May Picqueray (1898-1983) aurait pu, comme tant d’autres, n’être qu’une petite bretonne ordinaire. Papa convoyeur postal. Maman couturière en chambre. Le certif à dix ans et demi. Et, à onze ans, au boulot. Sa voie semblait toute tracée. Mais les hasards de la vie ont fait qu’il en a été tout autrement. En 1919, après un séjour de plusieurs années au Canada, elle rentre chez les anars et n’en sortira plus jamais. En 1921, elle défraye la chronique en envoyant un colis piégé à l’ambassadeur des États-Unis à Paris (il explosera sans faire de victime) pour protester contre la condamnation à mort de Sacco et Vanzetti. En novembre 1922, elle est mandatée par la fédération des Métaux de la CGTU au congrès de l’Internationale syndicale rouge à Moscou où elle ne passe pas inaperçue. Car qui monte sur la table pour dénoncer des congressistes en train de s’empiffrer pendant que le peuple russe crève littéralement de faim ? Qui ose chanter Le Triomphe de l’anarchie en fin de repas alors que résonnent les chœurs de l’allégeance au marxisme ? Et, qui refuse de serrer la main au « généralissime » Trotski, grand chef de l’Armée rouge et bourreau des marins de Kronstadt et des paysans makhnovistes, à qui elle est pourtant venue demander (elle l’obtiendra) la libération de camarades anarchistes ? Ensuite, en 1924, elle est encore là pour faire le coup de poing au meeting de La Grange-aux-Belles lors duquel les bolcheviques de chez nous tuèrent deux ouvriers anarchistes à coups de revolver. Pendant la guerre, elle fit, bien évidemment, des faux papiers pour… et prit cent mille risques pour… Et puis, mai 1968, le Larzac en 1975, Creys-Malville en 1977… Jusqu’au bout !

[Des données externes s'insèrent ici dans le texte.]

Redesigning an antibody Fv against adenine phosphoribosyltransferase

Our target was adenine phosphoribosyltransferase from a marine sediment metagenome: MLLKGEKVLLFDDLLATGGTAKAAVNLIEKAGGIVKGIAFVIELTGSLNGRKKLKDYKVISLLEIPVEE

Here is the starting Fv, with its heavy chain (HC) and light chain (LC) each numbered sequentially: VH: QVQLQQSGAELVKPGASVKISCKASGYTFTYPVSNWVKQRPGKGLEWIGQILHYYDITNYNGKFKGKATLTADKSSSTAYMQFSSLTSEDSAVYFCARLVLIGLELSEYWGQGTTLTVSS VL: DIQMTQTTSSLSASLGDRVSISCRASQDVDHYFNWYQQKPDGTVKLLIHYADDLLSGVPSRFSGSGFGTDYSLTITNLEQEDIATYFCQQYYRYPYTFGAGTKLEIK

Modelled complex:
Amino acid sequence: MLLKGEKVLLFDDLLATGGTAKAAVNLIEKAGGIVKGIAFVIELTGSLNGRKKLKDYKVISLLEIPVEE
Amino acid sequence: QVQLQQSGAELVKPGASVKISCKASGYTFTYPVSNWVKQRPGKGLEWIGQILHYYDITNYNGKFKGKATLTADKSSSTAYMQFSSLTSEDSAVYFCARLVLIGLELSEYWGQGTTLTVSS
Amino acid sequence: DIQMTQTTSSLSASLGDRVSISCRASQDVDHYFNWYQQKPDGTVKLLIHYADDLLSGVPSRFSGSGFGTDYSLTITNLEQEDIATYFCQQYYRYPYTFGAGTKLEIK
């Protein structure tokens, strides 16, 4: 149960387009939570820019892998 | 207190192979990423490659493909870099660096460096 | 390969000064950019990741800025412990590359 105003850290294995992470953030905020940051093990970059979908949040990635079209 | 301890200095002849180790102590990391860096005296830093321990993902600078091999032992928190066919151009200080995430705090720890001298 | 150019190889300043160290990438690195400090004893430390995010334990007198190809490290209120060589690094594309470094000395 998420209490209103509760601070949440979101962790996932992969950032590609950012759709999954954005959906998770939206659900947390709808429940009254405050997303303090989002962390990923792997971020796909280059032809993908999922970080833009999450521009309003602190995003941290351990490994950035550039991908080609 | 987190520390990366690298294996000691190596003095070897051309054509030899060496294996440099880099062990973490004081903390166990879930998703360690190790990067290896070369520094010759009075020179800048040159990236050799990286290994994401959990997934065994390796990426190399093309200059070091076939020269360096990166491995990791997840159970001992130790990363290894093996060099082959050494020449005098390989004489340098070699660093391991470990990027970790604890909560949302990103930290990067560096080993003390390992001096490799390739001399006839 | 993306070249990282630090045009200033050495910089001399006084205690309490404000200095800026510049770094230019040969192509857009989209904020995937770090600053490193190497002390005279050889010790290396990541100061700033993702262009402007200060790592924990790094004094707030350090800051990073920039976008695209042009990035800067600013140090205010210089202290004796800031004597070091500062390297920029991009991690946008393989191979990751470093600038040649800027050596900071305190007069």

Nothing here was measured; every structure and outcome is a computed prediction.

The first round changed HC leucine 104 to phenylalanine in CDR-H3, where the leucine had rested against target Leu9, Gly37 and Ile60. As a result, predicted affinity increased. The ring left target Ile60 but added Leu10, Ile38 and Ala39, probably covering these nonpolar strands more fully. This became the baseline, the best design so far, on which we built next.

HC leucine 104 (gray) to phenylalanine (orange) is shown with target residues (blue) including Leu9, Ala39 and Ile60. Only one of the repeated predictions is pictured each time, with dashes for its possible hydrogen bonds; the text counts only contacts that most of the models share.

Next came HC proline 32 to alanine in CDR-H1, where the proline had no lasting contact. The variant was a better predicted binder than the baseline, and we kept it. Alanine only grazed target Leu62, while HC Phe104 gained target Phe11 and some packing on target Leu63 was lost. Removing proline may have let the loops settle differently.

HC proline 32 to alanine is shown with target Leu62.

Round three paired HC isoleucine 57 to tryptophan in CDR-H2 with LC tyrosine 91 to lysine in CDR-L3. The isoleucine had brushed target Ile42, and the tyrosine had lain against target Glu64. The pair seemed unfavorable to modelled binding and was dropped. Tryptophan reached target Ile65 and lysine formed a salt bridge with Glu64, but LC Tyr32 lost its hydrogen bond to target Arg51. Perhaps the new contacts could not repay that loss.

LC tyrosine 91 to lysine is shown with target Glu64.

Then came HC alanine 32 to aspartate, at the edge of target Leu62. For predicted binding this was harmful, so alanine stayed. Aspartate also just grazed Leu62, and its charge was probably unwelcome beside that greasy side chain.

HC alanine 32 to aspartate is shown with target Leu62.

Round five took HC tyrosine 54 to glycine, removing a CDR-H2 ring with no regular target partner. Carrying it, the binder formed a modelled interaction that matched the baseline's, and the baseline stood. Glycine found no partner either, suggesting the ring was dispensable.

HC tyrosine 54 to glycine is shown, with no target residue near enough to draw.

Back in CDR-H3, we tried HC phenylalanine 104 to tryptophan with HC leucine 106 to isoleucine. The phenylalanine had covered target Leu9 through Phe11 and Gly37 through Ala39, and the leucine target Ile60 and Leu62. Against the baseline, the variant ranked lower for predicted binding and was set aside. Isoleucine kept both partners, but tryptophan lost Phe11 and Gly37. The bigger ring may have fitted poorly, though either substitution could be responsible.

Bref, jusqu’à sa mort en 1983, May n’en aura pas raté une.

Mais May Picqueray, cette petite femme « haute comme deux pommes trois quarts » n’était pas seulement ce cyclone militant de toutes les révoltes, de toutes les mobilisations pour des causes justes, et de mille et une rencontres avec Sébastien Faure, Nestor Makhno, Emma Goldman, Alexandre Berckman, Marius Jacob, Durruti, Louis Lecoin, etc., c’était aussi la fondatrice du journal Le Réfractaire dans lequel elle a écrit des foultitudes de textes au vitriol, et surtout une personne d’une intransigeance de tous les instants, d’un courage à toute épreuve et d’une gentillesse jamais démentie.

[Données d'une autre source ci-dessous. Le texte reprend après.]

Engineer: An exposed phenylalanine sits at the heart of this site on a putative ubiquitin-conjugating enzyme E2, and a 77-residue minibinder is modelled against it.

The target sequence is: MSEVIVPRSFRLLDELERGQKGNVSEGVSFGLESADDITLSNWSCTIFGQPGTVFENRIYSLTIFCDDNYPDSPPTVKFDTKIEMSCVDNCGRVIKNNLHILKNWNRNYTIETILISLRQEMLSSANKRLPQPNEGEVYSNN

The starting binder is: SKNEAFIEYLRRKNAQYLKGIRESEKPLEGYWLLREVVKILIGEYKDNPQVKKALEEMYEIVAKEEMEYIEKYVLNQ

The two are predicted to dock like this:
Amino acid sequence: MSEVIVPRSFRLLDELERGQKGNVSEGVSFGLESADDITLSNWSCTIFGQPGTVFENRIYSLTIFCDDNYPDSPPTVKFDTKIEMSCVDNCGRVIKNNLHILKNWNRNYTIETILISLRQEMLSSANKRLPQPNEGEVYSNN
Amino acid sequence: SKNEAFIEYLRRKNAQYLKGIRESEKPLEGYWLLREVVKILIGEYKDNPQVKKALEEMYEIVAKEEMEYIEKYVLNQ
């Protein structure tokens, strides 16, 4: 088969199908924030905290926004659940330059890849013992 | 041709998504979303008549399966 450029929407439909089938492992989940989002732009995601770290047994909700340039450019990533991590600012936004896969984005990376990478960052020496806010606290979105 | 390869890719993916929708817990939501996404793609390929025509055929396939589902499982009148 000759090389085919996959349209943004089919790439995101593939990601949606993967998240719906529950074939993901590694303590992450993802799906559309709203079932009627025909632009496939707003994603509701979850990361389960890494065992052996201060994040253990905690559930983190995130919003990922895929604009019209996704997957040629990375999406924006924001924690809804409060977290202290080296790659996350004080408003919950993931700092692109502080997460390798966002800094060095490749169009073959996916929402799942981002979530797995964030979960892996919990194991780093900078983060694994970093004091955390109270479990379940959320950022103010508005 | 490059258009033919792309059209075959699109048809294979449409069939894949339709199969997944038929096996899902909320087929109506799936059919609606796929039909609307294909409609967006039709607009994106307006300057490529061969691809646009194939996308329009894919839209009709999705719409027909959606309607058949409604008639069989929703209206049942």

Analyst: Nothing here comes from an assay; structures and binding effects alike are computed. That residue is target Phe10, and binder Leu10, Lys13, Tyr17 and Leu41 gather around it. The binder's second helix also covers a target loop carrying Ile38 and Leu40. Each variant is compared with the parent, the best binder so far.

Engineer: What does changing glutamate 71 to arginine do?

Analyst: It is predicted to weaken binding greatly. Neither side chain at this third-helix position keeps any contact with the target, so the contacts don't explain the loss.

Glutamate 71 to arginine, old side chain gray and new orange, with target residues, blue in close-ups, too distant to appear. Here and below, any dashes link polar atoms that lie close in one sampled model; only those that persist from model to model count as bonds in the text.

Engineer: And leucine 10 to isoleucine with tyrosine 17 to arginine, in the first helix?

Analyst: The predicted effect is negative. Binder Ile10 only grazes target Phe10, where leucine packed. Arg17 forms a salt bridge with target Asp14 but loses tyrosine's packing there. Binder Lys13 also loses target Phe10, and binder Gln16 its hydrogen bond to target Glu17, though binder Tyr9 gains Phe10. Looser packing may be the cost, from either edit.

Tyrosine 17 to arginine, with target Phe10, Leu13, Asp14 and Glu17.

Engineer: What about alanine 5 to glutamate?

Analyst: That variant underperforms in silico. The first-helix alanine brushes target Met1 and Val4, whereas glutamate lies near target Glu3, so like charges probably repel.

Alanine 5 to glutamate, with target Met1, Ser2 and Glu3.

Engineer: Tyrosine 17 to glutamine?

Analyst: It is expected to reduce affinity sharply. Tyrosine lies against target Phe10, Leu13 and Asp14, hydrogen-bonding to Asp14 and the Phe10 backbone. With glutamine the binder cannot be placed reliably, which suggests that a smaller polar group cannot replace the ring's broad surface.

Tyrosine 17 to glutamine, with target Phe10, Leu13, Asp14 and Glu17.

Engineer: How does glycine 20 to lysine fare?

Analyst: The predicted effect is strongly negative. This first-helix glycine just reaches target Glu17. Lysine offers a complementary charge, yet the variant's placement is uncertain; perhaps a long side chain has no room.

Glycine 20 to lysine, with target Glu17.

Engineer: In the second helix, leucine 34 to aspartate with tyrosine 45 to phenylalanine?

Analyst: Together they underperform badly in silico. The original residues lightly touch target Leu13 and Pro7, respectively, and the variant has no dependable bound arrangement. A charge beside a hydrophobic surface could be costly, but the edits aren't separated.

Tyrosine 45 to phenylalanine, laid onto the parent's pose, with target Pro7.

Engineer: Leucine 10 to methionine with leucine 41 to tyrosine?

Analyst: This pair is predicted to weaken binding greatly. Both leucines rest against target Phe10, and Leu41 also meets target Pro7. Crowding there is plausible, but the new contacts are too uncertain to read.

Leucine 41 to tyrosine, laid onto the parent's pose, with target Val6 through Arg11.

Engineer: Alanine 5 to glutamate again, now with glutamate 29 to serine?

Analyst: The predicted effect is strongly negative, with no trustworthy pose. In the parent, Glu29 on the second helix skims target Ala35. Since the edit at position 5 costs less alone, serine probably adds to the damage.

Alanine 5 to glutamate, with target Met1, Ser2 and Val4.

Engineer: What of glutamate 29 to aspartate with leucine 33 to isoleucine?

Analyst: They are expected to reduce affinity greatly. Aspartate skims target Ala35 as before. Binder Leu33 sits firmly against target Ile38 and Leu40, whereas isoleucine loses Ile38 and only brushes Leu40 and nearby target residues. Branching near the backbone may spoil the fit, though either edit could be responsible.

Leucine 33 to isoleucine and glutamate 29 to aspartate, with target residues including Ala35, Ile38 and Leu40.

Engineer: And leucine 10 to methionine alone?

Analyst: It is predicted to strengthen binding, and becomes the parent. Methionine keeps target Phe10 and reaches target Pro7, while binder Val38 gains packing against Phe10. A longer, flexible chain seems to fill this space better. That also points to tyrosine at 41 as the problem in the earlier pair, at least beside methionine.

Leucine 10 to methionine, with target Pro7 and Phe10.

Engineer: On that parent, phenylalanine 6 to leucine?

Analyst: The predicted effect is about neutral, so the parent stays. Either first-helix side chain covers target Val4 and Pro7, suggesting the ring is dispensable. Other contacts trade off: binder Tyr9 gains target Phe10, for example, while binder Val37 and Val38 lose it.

Bref, mais on l’aura aisément compris, ce livre d’une « réfractaire » à toutes les injustices comme à toutes les oppressions est de ceux, rares, qui incite à ne pas désespérer de l’espèce humaine. Mais jugez-en !

Jean-Marc Raynaud


Mes 81 ans d’anarchisme par May Picqueray, 224 pages, avec en prime un cahier de 32 pages de photos pour la plupart inédites et des annexes également inédites, les Éditions libertaires (production Los Solidarios), 13 euros, en vente à la librairie Publico, 145, rue Amelot, 75011, Paris. Chèque à l’ordre de Publico, rajouter 10 % pour le port.


[1À l’Atelier Marcel Jullian. Une deuxième édition a vu le jour en 1992 aux éditions Traffic.